• What is needed
Copy each line below in which the word "overlaid" occurs.
---- Supplied entries
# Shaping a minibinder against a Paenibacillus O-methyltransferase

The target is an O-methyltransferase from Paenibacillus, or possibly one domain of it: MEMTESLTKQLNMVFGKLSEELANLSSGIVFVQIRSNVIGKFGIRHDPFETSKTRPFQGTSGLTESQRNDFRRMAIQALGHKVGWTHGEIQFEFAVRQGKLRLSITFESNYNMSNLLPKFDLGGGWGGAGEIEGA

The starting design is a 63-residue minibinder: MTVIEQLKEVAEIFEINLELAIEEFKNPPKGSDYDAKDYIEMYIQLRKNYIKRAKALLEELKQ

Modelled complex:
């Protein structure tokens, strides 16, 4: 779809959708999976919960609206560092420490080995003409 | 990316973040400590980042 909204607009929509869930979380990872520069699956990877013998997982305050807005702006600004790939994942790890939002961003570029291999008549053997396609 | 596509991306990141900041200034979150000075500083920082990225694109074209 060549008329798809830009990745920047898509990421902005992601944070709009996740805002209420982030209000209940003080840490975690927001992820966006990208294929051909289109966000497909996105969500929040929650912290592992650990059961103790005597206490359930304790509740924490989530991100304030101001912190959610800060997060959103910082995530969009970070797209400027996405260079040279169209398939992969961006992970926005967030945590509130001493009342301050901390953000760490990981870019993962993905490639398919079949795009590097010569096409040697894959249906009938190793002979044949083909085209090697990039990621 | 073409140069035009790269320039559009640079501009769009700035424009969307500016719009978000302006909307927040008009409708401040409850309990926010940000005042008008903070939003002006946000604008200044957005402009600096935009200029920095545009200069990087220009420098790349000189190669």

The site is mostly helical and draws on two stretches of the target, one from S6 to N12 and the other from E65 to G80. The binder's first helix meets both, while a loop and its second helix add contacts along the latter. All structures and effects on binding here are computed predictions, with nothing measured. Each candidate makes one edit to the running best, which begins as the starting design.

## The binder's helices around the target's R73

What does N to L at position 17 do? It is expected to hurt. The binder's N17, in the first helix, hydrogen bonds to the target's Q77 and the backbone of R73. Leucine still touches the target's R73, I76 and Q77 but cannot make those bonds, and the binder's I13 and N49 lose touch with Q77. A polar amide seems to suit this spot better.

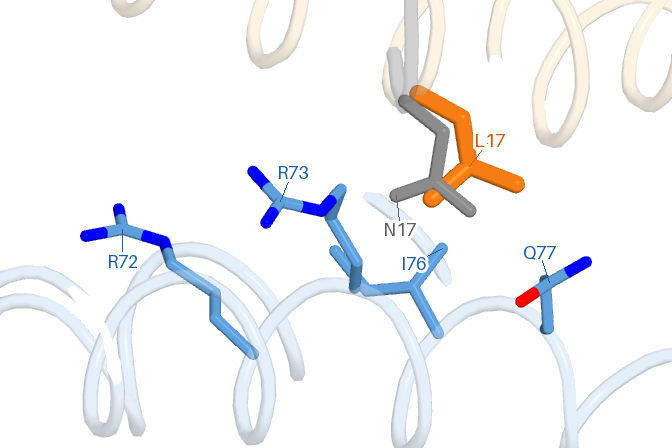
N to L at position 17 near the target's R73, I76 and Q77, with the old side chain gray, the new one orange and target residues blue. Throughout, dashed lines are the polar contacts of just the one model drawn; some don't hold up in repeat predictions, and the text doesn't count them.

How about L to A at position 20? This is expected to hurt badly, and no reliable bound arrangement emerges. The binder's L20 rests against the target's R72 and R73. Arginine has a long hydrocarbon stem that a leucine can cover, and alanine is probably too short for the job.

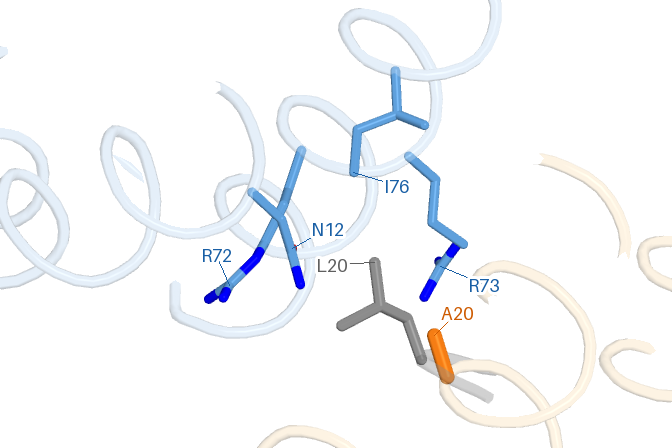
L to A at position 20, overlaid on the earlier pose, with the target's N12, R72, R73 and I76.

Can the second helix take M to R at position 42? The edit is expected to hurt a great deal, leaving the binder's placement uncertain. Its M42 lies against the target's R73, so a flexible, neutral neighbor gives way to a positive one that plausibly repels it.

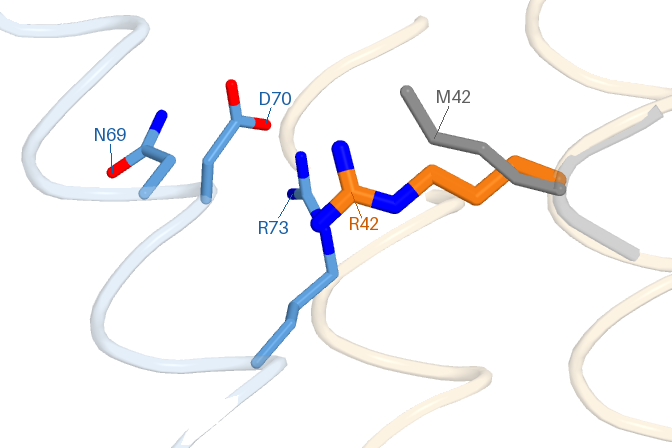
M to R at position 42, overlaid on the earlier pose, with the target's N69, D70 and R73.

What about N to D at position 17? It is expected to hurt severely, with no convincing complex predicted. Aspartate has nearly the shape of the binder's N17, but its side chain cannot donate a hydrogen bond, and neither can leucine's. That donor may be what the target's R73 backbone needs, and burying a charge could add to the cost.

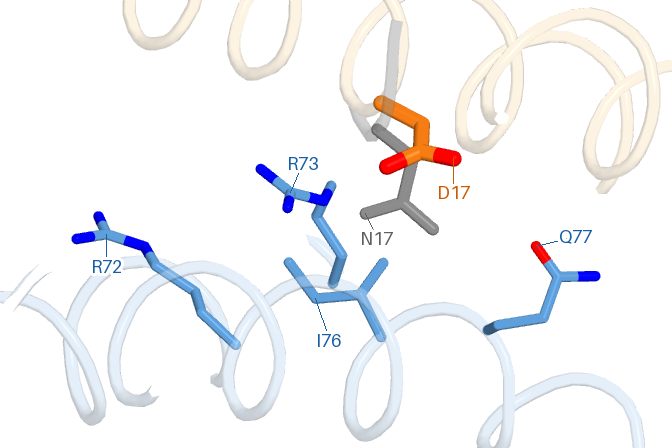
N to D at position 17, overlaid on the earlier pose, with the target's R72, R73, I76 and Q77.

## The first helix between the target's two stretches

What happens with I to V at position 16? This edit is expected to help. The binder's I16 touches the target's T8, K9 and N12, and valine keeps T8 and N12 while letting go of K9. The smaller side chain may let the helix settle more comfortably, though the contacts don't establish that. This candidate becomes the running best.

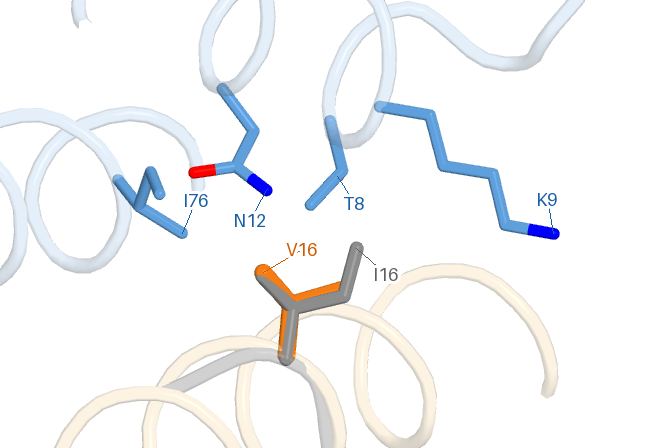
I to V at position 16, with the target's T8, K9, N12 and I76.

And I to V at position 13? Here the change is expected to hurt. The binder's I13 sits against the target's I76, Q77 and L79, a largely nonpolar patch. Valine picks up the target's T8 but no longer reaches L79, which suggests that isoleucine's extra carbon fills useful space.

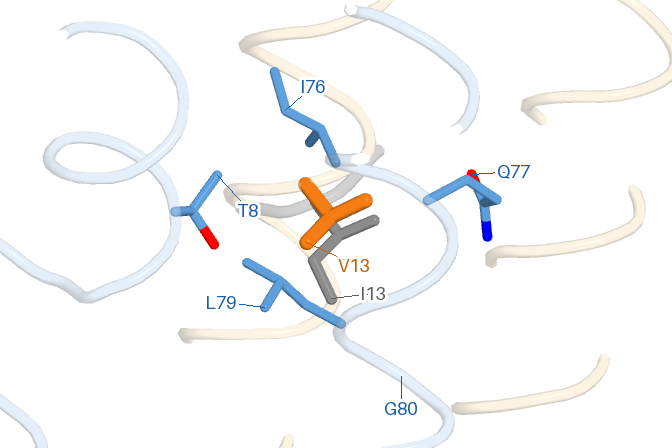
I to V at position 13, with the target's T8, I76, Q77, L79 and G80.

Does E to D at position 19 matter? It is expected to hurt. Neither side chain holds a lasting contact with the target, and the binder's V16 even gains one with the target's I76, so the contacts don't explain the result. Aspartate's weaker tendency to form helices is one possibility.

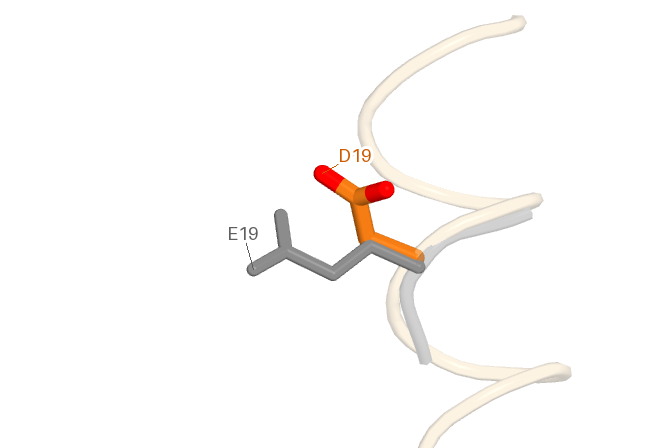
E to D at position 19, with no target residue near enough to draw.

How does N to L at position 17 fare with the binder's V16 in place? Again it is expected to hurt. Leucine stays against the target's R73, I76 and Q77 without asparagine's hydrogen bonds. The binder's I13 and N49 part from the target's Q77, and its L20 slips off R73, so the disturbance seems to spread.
--------
• Output below
L to A at position 20, overlaid on the earlier pose, with the target's N12, R72, R73 and I76.
M to R at position 42, overlaid on the earlier pose, with the target's N69, D70 and R73.
N to D at position 17, overlaid on the earlier pose, with the target's R72, R73, I76 and Q77.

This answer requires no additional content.